▸ **TASK INSTRUCTIONS**:
As you look over the data below, please find each line where the word "possibly" appears, then copy it.

*** LISTED RECORDS Section Begins ***

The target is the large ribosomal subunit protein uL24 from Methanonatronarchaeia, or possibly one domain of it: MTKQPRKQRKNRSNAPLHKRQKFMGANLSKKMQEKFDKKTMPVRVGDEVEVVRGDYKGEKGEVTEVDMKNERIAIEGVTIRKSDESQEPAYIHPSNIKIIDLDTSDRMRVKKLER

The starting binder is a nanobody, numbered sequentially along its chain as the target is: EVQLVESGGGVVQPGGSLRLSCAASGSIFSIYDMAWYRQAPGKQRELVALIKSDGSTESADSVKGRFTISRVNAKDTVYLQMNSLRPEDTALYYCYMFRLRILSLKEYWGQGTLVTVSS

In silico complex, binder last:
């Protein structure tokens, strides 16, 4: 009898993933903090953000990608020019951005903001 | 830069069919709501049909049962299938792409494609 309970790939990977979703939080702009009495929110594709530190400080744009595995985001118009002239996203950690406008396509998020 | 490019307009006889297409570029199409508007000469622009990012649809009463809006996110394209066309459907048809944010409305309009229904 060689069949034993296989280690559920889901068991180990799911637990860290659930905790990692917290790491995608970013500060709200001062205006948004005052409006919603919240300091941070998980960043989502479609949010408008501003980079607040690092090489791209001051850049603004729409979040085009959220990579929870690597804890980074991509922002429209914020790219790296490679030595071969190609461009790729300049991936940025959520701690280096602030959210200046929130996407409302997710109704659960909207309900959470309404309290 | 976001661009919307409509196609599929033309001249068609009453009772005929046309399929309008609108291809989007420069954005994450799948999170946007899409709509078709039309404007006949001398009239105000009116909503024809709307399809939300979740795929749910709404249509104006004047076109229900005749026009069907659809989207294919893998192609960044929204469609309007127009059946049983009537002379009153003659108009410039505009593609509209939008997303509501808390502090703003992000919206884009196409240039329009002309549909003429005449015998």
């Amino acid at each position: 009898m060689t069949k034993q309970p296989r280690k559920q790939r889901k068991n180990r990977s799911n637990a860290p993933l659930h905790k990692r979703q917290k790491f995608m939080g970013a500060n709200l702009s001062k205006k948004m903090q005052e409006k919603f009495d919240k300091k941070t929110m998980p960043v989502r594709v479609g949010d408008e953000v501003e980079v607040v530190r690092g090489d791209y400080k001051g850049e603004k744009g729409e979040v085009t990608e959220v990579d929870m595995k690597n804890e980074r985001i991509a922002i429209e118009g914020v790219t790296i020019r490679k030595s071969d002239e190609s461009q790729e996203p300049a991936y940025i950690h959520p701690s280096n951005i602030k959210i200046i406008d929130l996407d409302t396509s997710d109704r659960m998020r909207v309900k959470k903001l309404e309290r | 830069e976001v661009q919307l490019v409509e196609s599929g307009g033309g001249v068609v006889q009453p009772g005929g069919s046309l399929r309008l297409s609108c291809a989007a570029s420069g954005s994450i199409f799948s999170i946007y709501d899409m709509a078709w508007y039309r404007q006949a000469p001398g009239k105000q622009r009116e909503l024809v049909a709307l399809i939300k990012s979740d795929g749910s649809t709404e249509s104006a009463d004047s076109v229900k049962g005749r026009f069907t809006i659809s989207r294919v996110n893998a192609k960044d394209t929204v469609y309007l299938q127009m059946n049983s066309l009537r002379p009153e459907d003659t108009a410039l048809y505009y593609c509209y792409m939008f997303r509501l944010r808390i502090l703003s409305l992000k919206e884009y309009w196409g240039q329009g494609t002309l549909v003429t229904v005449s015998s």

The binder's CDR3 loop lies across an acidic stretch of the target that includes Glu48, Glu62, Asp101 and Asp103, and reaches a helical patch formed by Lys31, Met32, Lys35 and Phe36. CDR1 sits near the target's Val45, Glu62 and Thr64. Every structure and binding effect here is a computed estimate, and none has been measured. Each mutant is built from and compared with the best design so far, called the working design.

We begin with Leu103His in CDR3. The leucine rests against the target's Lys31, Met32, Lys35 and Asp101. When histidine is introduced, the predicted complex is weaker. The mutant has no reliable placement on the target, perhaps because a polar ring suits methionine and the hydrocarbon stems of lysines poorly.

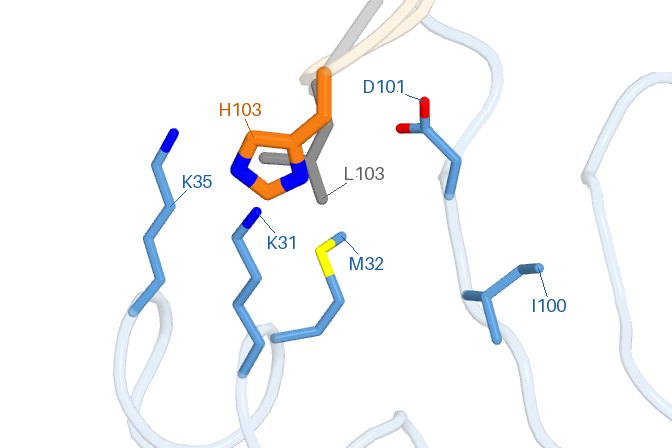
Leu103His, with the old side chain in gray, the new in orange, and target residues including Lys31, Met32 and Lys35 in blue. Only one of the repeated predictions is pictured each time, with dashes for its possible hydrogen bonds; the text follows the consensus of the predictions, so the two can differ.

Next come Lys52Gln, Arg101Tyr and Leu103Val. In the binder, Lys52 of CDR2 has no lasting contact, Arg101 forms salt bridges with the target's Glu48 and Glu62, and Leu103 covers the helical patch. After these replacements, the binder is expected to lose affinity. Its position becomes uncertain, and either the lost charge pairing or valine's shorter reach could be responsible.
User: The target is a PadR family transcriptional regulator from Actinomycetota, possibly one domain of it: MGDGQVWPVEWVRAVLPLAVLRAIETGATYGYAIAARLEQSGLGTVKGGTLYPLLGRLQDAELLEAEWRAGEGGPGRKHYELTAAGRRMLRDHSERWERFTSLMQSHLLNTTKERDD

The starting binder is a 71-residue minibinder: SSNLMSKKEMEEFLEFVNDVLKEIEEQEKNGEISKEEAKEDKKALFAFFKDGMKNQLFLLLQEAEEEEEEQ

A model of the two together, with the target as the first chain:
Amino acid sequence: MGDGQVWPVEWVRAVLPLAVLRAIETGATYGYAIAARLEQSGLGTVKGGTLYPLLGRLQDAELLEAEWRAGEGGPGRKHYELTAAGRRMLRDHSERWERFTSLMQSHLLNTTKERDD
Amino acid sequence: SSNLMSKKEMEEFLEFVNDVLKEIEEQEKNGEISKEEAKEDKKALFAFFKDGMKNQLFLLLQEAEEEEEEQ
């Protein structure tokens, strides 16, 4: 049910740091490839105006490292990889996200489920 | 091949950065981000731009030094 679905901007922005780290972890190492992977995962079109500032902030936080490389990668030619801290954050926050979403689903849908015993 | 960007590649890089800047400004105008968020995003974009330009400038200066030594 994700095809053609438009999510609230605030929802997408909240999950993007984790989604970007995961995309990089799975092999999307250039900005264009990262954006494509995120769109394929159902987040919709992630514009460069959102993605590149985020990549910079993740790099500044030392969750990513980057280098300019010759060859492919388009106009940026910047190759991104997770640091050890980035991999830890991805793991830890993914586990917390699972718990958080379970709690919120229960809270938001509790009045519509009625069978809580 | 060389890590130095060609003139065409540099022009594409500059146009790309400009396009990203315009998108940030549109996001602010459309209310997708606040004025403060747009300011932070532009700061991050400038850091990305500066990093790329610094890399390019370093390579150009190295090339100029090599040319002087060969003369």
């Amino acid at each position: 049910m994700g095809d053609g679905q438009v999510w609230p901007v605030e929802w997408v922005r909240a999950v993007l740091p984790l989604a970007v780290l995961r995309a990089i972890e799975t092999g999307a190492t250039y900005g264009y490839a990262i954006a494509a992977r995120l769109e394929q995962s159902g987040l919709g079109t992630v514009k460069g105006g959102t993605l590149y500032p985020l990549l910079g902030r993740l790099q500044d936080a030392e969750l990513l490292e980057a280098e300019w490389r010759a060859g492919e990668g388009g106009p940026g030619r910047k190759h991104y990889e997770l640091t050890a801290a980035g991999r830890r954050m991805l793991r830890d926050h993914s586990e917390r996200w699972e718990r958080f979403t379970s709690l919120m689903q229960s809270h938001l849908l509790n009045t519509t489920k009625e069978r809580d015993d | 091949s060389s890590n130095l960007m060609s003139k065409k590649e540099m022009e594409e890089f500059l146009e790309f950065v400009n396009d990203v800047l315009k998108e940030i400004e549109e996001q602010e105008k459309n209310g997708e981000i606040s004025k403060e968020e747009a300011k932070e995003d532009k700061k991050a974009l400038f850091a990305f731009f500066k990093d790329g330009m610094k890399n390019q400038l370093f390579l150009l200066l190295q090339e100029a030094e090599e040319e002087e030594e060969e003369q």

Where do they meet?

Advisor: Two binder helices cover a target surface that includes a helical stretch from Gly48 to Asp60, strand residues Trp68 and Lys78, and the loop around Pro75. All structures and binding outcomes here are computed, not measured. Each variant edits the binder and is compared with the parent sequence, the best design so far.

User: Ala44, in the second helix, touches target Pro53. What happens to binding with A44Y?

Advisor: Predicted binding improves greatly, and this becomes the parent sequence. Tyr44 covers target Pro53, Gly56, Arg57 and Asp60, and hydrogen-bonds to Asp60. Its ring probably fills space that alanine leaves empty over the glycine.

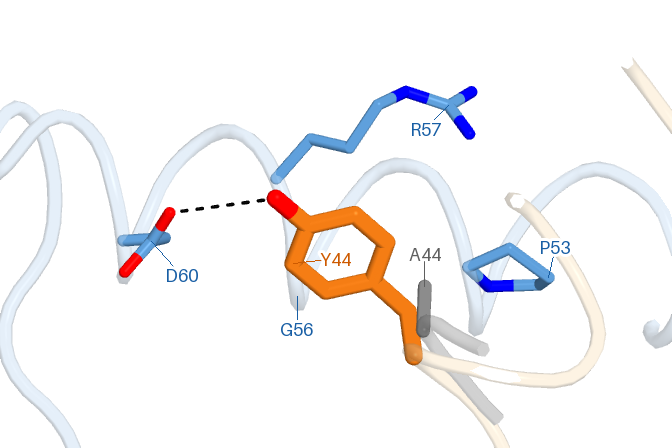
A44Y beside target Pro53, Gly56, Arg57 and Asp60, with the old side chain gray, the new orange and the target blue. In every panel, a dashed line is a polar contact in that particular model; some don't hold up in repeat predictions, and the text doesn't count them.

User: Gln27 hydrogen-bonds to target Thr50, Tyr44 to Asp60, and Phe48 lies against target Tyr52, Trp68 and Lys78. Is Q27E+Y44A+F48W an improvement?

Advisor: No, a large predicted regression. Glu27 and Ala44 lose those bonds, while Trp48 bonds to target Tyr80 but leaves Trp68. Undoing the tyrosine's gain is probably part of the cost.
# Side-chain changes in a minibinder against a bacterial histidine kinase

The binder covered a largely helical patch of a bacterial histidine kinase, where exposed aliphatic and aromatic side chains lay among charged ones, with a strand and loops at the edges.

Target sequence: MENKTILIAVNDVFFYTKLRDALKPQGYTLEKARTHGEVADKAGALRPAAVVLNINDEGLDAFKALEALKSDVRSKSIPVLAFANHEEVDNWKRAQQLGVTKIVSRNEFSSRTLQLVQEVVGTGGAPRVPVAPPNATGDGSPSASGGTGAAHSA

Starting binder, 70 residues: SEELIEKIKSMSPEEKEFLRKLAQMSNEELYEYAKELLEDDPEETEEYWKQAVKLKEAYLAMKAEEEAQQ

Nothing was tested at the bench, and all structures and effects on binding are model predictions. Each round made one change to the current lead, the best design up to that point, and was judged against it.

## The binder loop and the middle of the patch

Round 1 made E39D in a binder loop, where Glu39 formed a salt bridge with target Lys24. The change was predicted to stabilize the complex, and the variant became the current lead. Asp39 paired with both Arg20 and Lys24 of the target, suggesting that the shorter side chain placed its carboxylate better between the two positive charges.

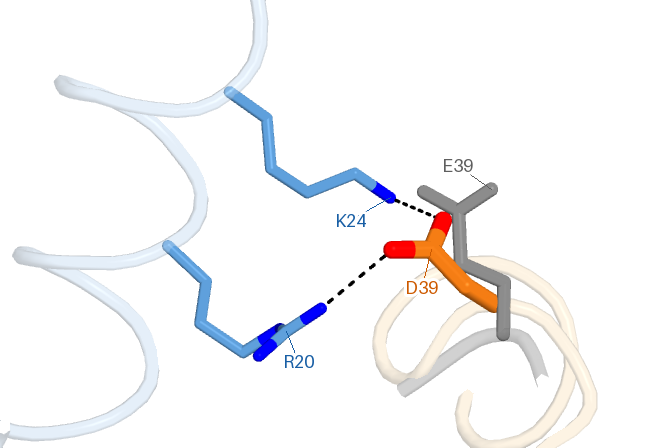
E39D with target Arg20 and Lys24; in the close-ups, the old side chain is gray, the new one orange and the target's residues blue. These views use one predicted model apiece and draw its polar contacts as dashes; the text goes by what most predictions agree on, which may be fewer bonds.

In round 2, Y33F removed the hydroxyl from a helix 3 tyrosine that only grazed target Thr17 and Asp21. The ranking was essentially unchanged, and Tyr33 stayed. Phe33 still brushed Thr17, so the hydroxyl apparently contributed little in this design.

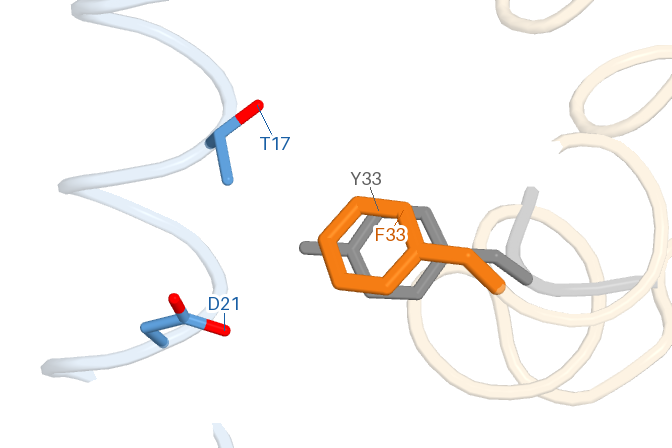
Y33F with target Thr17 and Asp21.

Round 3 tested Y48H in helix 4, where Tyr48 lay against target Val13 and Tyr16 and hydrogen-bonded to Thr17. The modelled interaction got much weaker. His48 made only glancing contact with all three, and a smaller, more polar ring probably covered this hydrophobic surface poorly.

*** LISTED RECORDS Section Ends ***

▸ **RESULT**:
The target is the large ribosomal subunit protein uL24 from Methanonatronarchaeia, or possibly one domain of it: MTKQPRKQRKNRSNAPLHKRQKFMGANLSKKMQEKFDKKTMPVRVGDEVEVVRGDYKGEKGEVTEVDMKNERIAIEGVTIRKSDESQEPAYIHPSNIKIIDLDTSDRMRVKKLER
User: The target is a PadR family transcriptional regulator from Actinomycetota, possibly one domain of it: MGDGQVWPVEWVRAVLPLAVLRAIETGATYGYAIAARLEQSGLGTVKGGTLYPLLGRLQDAELLEAEWRAGEGGPGRKHYELTAAGRRMLRDHSERWERFTSLMQSHLLNTTKERDD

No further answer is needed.